Trotz der Vielfalt an Bildungsorten, die ich sehr schätze, würde ich mir dennoch weitere Bildungsorte in Deutschland wünschen, an denen der Mensch, egal wie alt er ist, als potentes, selbstverantwortliches, sich bildendes Wesen angesehen wird, an denen er Beratung finden kann oder auch gemeinsam mit anderen lernen kann. Natürlich gibt es solche Orte auch jetzt schon. Sie unterscheiden sich allerdings in grundlegendem Maße von Schulen, in denen nach Lehrplan festgelegtes Wissen vermittelt wird. Bibliotheken sind z.B. solche Orte. Darin steht es jedem offen, sich mit den Büchern oder Medien zu beschäftigen, die einen interessieren. Das führt dazu, dass der eine ganz gezielt in eine bestimmte Abteilung geht, ein anderer schlendert einfach durch die Reihen der Regale, ein weiterer schaut vorwiegend bei den Neuerscheinungen nach und wieder ein anderer schaut konkret nach Titeln oder Autoren im Computer. Auch Bibliothekare, die die Bibliothek betreuen und als Ansprechpartner für die Benutzer da sind, haben ein andere Rolle, als Wissensvermittler oder Lehrer zu sein. Sie nehmen eine dienende Rolle ein, beantworten Fragen und helfen bei der Suche nach bestimmten Büchern oder finden Bücher zu bestimmten Themen. Museen, offene Ateliers oder Werkstätten, in denen die Lerner ihre Interessen verfolgen können, gibt es in unserer Bildungslandschaft schon, letztere allerdings in meinen Augen noch zu wenig. Bei uns im Ort gibt es zwar im Mehrgenerationenhaus ein Reparaturcafé, in dem ich Unterstützung dabei bekommen kann, kaputte Elektrogeräte wieder zu reparieren, aber eine offene Fahrrad- oder Schreinerwerkstatt finde ich im weiten Umkreis nicht. Es wäre ein Gewinn für jeden Einzelnen und unsere Gesellschaft, wenn es für die meisten Menschen solche Werkstätten im erreichbaren Umkreis gäbe. Manche solcher offenen Werkstätten wären aber wohl nur an wenigen Orten realisierbar, da der Unterhalt zu teuer und auch eher ein geringer Bedarf vorhanden ist. Beeindruckt hat mich hier der Bericht meiner Freundin Anne, die als Filmemacherin eine Zeitlang in Südfrankreich gewohnt hat, über ein offenes Filmstudio in Marseille. Anfänger wie Profis konnten dieses Filmstudio nutzen. Sie bekamen Hilfe bei der Nutzung der Geräte und bei den Herausforderungen des Filmemachens, soweit sie diese brauchten.

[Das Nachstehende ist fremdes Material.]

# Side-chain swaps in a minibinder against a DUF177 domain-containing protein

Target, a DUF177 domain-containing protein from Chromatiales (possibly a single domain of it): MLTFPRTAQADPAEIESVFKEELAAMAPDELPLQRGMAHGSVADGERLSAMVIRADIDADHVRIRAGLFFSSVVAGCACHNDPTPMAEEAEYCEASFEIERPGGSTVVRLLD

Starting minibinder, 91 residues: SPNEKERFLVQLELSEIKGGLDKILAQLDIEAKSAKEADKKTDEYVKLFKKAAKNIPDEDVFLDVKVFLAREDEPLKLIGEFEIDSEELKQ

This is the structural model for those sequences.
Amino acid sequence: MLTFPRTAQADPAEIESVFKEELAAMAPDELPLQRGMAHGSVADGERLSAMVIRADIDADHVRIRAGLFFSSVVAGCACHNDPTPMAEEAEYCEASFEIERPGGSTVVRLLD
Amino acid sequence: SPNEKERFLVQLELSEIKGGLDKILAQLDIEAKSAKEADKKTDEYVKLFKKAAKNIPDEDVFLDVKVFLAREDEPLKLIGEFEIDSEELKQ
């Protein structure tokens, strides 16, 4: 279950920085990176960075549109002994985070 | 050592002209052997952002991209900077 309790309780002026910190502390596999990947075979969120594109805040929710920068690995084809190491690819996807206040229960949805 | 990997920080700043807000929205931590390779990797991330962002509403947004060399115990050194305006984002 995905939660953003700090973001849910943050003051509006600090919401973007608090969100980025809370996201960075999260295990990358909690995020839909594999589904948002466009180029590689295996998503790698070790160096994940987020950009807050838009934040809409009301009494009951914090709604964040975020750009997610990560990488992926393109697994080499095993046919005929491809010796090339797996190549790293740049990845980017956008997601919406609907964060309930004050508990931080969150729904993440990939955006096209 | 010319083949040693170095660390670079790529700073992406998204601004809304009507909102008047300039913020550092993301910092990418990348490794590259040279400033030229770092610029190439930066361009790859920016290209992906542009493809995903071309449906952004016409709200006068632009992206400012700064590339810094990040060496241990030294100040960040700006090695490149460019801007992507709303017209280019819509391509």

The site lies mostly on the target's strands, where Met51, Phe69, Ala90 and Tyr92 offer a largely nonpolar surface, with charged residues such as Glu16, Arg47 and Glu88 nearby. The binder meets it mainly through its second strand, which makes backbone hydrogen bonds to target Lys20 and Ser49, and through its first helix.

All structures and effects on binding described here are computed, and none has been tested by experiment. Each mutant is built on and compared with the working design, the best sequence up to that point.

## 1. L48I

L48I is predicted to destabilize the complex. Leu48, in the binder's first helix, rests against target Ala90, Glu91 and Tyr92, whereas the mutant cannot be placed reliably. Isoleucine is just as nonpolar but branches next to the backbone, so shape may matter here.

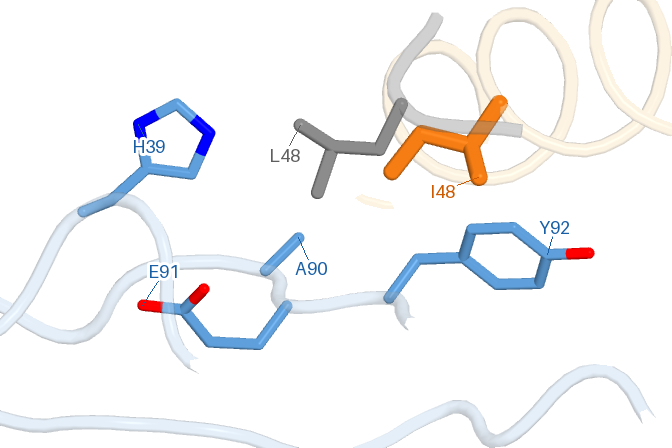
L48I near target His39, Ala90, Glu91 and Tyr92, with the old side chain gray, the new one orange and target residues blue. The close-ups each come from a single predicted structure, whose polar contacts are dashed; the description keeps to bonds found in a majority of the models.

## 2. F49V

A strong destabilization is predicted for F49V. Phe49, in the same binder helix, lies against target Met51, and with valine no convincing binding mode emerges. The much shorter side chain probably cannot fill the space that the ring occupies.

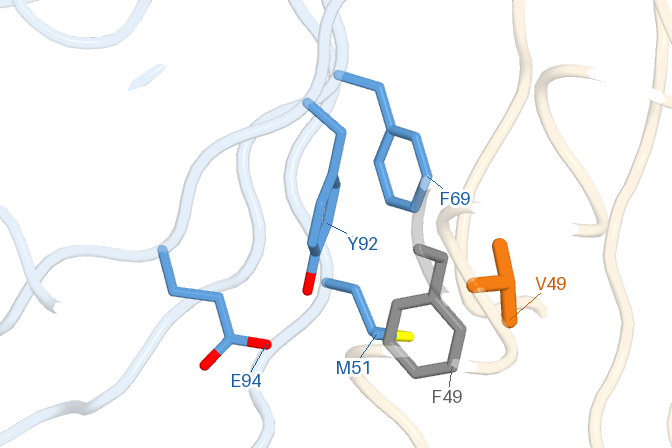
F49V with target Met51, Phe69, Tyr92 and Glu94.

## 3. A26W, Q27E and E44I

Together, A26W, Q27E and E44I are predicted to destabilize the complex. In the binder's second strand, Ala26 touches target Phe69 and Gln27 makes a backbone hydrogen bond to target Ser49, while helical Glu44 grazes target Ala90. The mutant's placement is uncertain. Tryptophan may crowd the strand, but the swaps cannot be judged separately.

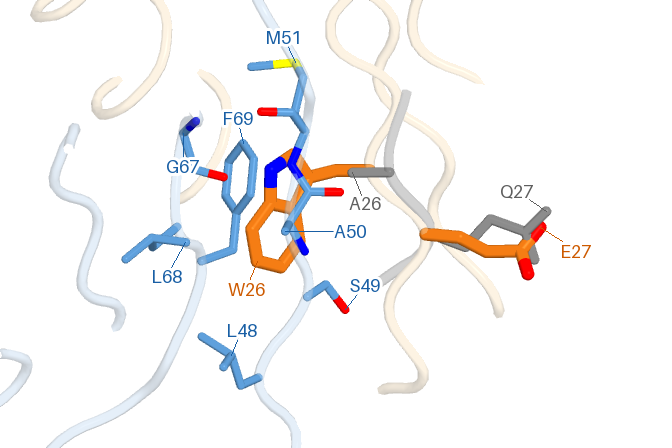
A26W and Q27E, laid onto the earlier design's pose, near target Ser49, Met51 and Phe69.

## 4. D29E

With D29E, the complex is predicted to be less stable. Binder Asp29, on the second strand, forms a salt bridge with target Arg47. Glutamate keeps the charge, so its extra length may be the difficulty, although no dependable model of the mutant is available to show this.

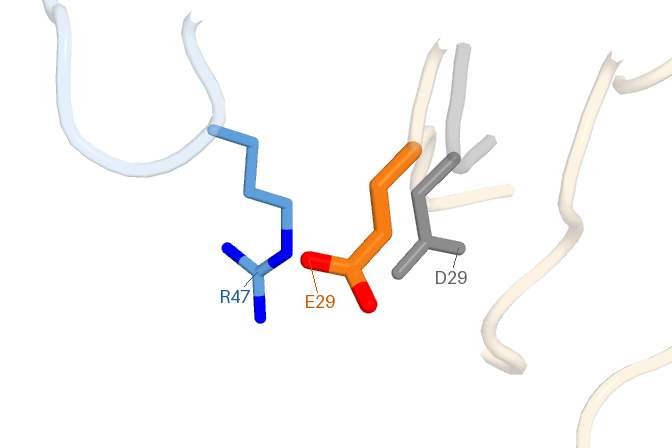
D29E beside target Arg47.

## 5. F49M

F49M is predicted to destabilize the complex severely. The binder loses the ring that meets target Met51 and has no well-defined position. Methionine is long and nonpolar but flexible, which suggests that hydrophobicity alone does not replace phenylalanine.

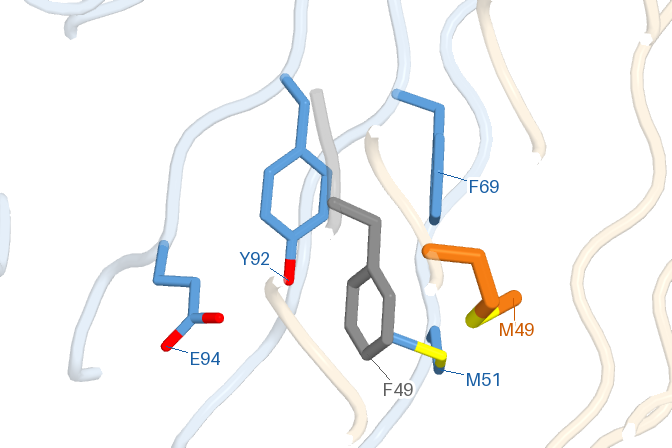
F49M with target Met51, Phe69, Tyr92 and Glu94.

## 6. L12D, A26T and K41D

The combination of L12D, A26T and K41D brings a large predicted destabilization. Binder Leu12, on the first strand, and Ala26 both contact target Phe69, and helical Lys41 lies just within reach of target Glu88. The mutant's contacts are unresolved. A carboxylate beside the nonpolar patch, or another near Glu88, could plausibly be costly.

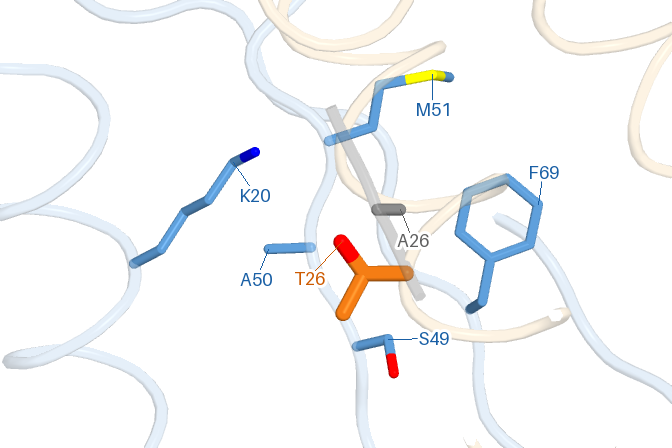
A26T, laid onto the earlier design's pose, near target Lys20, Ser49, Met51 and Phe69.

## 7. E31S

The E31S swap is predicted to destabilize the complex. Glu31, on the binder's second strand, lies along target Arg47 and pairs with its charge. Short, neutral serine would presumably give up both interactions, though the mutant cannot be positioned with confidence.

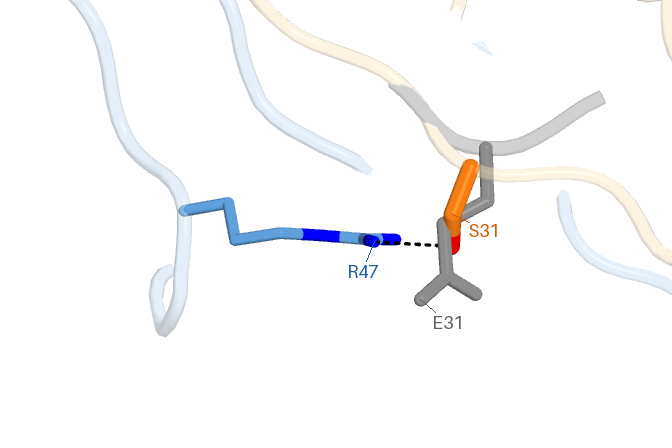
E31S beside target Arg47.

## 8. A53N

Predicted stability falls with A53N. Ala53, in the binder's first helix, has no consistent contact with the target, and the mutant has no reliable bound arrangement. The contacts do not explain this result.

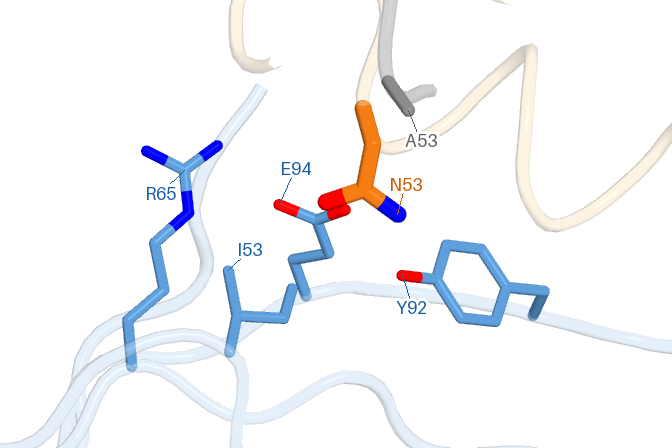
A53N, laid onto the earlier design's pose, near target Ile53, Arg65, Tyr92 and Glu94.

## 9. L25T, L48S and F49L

Prof. Dr. Dr. h.c. Günther Dohmen, der 2001 im Auftrag der Bundeszentrale für politische Bildung die, in meinen Augen viel zu wenig beachtete, Schrift „Das informelle Lernen“ herausgegeben hat, entwirft in seiner Schrift „Das informelle Lernen und seine Unterstützung durch kulturelle Initiativen und Bildungszentren“ (http://www.die-frankfurt.de/efil/expertisen/dohmen00_11.htm insbesondere Kapitel 10) Lernlandschaften, von denen wir nur träumen können. Er schreibt: Zu den beliebtesten Freizeittätigkeiten gehören heute wohl der Einkaufsbummel, das „Ausgehen” und die Urlaubsreisen. Und beliebte Freizeitorte sind Fußgängerzonen, Einkaufspassagen, Naherholungsgebiete, Freizeitparks, Ausstellungsanlagen und Ferienregionen. In der US-amerikanischen Erwachsenenbildung wird aus diesen modernen Vorlieben zum Teil die Konsequenz gezogen, die Weiterbildungsinstitutionen müssten sich in Zukunft mehr an den weitverbreiteten Stil des Seh- und Erlebnis-Flanierens anpassen und neue Formen eines Lernens entwickeln, bei dem die Lernenden sich zunächst unverbindlich informieren und orientieren, dann gegebenenfalls etwas auswählen und es, wenn möglich, auch erst einmal für sich zuhause erproben und dann problemlos umtauschen können, um schließlich das endgültig Zusagende nach persönlichen Bedürfnissen, Voraussetzungen, Zeitfenstern etc. im eigenen Lebensrhythmus zu nutzen. Diesem modernen Lebensstil sollen Lernläden, Wissenschaftsläden, Bildungsparks, multikulturelle Restaurants, Internetcafés, Studienreisen, Erkundungsabenteuer etc. entgegenkommen.“

Es folgt eine Beschreibung der verschiedenen von ihm vorgeschlagenen Orte. Dazu gehören dann aber auch Orte, an denen die Menschen nicht nur flanieren und vorbeischlendern, um das für sie Interessante zu finden, sondern auch Orte, an denen die Lerner dann ihre Interessen vertiefen können, sei dies nun für sich allein oder auch in Gemeinschaft mit anderen. Solche Orte könnten an Stadtteil-, Begegnungs- oder Dorfgemeinschaftszentren angeschlossen sein. An diesen Orten könnten die Lerner Beratung finden, Möglichkeit zum gemeinsamen Lernen, andere Menschen, mit denen sie dann gemeinsam ein Thema erarbeiten, „Lehrer“, die einem ein unverständliches Thema erklären oder etwas zeigen, selbst Lernangebote machen oder Beratung in Anspruch nehmen, um den eigenen Bildungsweg zu reflektieren und neue Möglichkeiten zu finden.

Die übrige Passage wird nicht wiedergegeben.